Diventasti pallido e, deglutendo come dopo aver ingoiato qualcosa che ti si fosse fermata nella gola, rispondesti: – Non ne sono sicuro, zia anziana. – Sei diventato modesto. Ma certo che sei pronto. La paura se ne andrà quando sarai seduto al tuo posto per gli esami, discutendo l’oggetto della tesi. – Ti sorrise affettuosamente. Tu eri però ancora preoccupato; così pensai di parlarti, dopo la festa, per dirti che non avevi nulla da temere. – Infatti, – disse Soi, – dovremmo fare, qui e ora, qualcosa. Una gara di poesia, per dare a ognuno di voi un’occasione per eccellere. Cosa ne pensate, ragazzi? Mi aspettavo che tu rifiutassi, ma mi sembravi interessato.
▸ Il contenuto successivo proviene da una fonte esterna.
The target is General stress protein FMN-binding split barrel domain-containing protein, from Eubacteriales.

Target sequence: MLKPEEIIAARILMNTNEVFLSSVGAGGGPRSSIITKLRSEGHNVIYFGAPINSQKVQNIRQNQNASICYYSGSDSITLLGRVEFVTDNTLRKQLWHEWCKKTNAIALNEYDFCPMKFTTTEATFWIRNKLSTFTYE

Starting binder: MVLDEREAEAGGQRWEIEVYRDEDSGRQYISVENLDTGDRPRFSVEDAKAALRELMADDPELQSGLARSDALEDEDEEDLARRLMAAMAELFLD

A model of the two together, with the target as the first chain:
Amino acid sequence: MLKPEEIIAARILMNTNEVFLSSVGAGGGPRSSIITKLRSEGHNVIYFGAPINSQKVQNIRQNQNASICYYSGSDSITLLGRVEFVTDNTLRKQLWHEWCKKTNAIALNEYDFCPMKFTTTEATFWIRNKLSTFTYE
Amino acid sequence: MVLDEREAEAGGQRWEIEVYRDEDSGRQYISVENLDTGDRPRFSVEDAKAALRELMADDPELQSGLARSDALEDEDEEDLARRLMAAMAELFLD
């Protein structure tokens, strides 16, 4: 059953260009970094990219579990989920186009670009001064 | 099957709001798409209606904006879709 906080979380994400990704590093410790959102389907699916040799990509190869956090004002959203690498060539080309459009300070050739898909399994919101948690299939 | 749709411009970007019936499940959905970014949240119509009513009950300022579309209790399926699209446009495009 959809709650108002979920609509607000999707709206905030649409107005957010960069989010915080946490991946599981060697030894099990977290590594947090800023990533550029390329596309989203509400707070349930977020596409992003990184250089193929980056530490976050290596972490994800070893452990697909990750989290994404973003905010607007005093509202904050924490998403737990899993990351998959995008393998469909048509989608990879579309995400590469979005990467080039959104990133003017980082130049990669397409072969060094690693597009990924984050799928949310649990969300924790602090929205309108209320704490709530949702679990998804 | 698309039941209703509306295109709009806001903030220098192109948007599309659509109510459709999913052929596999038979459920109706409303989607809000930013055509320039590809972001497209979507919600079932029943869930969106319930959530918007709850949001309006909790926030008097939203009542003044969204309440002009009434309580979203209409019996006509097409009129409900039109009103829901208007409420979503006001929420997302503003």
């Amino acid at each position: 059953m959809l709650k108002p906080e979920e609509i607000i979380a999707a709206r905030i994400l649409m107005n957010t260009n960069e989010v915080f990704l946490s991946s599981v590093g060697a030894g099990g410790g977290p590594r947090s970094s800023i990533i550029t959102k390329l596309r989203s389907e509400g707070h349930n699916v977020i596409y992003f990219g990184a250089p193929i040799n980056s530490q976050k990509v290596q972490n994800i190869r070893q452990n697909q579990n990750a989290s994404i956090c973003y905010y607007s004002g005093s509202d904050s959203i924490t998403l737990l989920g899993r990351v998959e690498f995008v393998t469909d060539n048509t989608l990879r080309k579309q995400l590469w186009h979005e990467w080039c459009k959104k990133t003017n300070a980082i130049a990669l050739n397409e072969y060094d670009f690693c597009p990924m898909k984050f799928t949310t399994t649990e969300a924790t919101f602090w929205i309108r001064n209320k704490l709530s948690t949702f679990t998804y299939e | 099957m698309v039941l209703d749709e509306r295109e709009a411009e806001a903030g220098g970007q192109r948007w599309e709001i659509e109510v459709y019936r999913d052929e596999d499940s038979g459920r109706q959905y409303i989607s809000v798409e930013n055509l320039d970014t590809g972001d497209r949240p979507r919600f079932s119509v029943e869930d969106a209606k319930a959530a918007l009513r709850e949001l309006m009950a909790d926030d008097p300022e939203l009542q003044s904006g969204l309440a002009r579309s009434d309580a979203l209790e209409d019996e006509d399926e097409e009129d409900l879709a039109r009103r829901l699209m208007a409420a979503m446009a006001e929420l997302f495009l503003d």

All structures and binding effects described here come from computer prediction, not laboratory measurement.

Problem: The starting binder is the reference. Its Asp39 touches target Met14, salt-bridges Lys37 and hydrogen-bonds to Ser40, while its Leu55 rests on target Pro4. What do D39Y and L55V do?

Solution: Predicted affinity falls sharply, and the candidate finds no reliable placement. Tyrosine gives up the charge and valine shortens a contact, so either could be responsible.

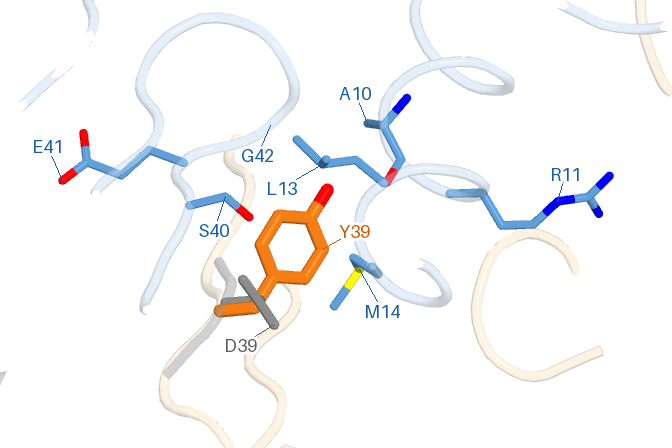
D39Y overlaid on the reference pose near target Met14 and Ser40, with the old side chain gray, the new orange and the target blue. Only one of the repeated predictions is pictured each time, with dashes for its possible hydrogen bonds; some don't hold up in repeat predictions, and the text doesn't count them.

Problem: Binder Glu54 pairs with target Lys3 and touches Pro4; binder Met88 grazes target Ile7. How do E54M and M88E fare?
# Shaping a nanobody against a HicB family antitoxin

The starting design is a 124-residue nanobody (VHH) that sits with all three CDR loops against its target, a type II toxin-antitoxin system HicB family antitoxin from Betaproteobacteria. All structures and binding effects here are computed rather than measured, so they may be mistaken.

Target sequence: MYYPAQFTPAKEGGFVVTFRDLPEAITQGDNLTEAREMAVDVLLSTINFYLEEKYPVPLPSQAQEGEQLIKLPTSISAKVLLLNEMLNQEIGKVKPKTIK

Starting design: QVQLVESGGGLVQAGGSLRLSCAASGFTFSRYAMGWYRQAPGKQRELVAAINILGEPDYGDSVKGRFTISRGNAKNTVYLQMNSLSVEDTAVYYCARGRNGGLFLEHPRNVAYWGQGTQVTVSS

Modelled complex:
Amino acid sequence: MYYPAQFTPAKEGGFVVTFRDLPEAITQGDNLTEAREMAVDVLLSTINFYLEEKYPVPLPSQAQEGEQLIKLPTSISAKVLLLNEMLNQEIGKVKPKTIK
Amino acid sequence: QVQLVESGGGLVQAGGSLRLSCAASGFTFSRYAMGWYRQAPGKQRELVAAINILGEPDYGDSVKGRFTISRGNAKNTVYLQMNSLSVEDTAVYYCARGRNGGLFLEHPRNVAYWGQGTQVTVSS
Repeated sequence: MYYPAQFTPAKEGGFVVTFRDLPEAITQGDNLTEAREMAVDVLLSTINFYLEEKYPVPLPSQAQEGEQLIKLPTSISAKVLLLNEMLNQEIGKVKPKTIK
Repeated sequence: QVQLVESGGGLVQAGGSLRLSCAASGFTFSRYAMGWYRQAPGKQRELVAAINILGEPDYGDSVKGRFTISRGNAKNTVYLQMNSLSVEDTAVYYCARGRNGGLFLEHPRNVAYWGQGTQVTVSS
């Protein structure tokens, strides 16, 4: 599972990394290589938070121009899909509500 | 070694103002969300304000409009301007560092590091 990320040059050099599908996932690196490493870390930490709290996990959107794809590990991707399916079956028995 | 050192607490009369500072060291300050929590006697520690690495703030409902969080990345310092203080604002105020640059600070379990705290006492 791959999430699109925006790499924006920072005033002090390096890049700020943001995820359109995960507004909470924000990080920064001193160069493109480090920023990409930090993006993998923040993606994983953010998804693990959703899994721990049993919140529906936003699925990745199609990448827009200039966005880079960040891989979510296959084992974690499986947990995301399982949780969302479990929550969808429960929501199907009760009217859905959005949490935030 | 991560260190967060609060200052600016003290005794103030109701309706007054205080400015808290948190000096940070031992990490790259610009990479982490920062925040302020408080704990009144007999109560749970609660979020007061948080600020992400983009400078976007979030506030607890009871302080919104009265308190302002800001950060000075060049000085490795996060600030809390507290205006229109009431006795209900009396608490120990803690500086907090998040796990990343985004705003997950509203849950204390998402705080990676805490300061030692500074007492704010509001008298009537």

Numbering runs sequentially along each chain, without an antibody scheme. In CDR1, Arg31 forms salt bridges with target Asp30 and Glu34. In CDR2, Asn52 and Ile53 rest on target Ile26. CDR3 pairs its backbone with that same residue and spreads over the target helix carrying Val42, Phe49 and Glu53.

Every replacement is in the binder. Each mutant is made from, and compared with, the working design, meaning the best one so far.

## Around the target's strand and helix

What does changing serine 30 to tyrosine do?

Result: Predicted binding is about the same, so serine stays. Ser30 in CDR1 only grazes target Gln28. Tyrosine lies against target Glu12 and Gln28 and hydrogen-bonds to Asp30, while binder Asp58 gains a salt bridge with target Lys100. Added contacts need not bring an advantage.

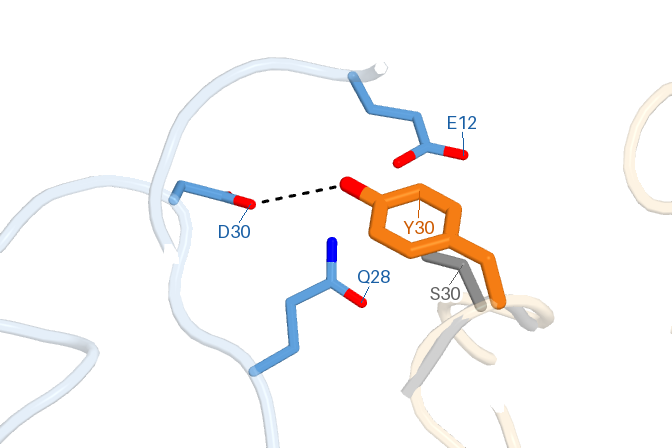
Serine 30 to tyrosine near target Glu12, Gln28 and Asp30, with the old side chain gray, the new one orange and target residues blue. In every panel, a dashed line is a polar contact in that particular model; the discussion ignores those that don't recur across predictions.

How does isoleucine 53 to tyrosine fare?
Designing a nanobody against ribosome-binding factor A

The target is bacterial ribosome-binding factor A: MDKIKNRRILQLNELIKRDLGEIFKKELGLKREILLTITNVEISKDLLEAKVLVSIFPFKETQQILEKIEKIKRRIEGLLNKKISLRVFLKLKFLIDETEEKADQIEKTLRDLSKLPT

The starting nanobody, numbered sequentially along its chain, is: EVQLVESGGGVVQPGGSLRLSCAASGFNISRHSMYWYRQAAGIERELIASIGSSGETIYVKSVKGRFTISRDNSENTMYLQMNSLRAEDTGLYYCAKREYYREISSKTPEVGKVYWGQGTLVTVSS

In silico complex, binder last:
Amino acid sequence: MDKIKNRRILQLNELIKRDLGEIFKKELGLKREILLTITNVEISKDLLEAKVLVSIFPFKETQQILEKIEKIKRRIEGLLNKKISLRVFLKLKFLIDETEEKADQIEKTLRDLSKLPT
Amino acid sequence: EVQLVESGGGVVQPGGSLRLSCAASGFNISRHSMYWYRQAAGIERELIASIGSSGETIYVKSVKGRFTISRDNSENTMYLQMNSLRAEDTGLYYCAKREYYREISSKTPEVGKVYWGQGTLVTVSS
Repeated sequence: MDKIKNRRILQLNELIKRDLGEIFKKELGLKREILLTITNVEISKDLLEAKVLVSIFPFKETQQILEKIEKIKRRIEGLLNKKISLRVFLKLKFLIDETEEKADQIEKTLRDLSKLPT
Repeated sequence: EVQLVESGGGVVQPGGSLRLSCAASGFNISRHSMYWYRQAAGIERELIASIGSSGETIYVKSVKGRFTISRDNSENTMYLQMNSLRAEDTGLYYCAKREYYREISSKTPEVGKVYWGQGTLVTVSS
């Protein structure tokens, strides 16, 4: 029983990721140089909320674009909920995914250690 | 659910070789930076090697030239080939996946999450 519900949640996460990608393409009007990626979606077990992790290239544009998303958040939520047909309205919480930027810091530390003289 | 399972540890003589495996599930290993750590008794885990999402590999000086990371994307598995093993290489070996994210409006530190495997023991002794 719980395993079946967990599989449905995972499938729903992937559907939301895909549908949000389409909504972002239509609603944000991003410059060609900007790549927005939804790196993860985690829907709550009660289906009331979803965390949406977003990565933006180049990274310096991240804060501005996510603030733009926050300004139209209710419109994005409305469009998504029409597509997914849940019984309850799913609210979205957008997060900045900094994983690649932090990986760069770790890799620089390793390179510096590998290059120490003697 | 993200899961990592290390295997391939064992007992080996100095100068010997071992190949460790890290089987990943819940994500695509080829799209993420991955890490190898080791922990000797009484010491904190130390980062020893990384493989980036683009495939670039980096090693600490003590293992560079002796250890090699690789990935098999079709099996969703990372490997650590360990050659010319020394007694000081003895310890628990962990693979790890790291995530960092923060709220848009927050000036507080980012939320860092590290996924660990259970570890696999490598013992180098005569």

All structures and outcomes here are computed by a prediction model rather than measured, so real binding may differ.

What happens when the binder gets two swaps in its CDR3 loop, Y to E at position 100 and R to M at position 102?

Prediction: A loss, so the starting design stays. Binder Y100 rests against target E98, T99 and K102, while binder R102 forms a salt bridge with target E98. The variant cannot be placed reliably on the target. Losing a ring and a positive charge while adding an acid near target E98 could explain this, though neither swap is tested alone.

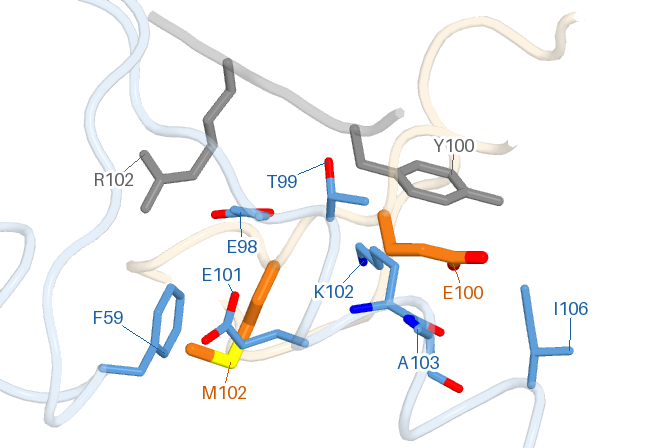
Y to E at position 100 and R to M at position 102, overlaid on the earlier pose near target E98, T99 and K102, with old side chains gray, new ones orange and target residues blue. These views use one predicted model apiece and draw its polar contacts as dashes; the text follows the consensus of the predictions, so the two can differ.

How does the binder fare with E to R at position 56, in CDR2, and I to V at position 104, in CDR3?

Se c’era una cosa che dividevi con me e tua sorella era il tuo amore per le parole. – Sarei onorato, zia anziana. – Sorellina?– mi chiese Soi, ma io rifiutai. Non so come Soi ci riuscì, ma riunì velocemente molti di loro attorno a un tavolo, preparato con coppe di vino, gesticolando con le sue braccia mentre spiegava le regole della competizione. Gli stranieri, che non parlavano molto bene la nostra lingua, rifiutarono, solamente uno accettò. Tu eri davanti a tutti e ascoltavi attentamente quello che Soi diceva. Mentre Soi assegnava i turni per la composizione della poesia, vidi Mi Nuong volteggiarmi accanto e dissi: – Pensavo che partecii pure tu, con loro. -E perché tu no, Madre? Sospirai. – Ha quindici anni, è fiero di quello che ha imparato. Non ha bisogno di competere con la sua madre quarantenne. – O con sua sorella. – La voce di Mi Nuong era misteriosamente serena, ma certamente, navigando gli spazi profondi e le strane dimensioni che piegavano lo spazio su se stesso, aveva visto cose che noi mai vedremo. – No, – dissi finalmente. Non ero cieca e avevo notato il modo in cui cercavi di evitarla. – Non importa, Madre, – rispose Mi Nuong con lo stesso tono di voce. – Ne verrà fuori.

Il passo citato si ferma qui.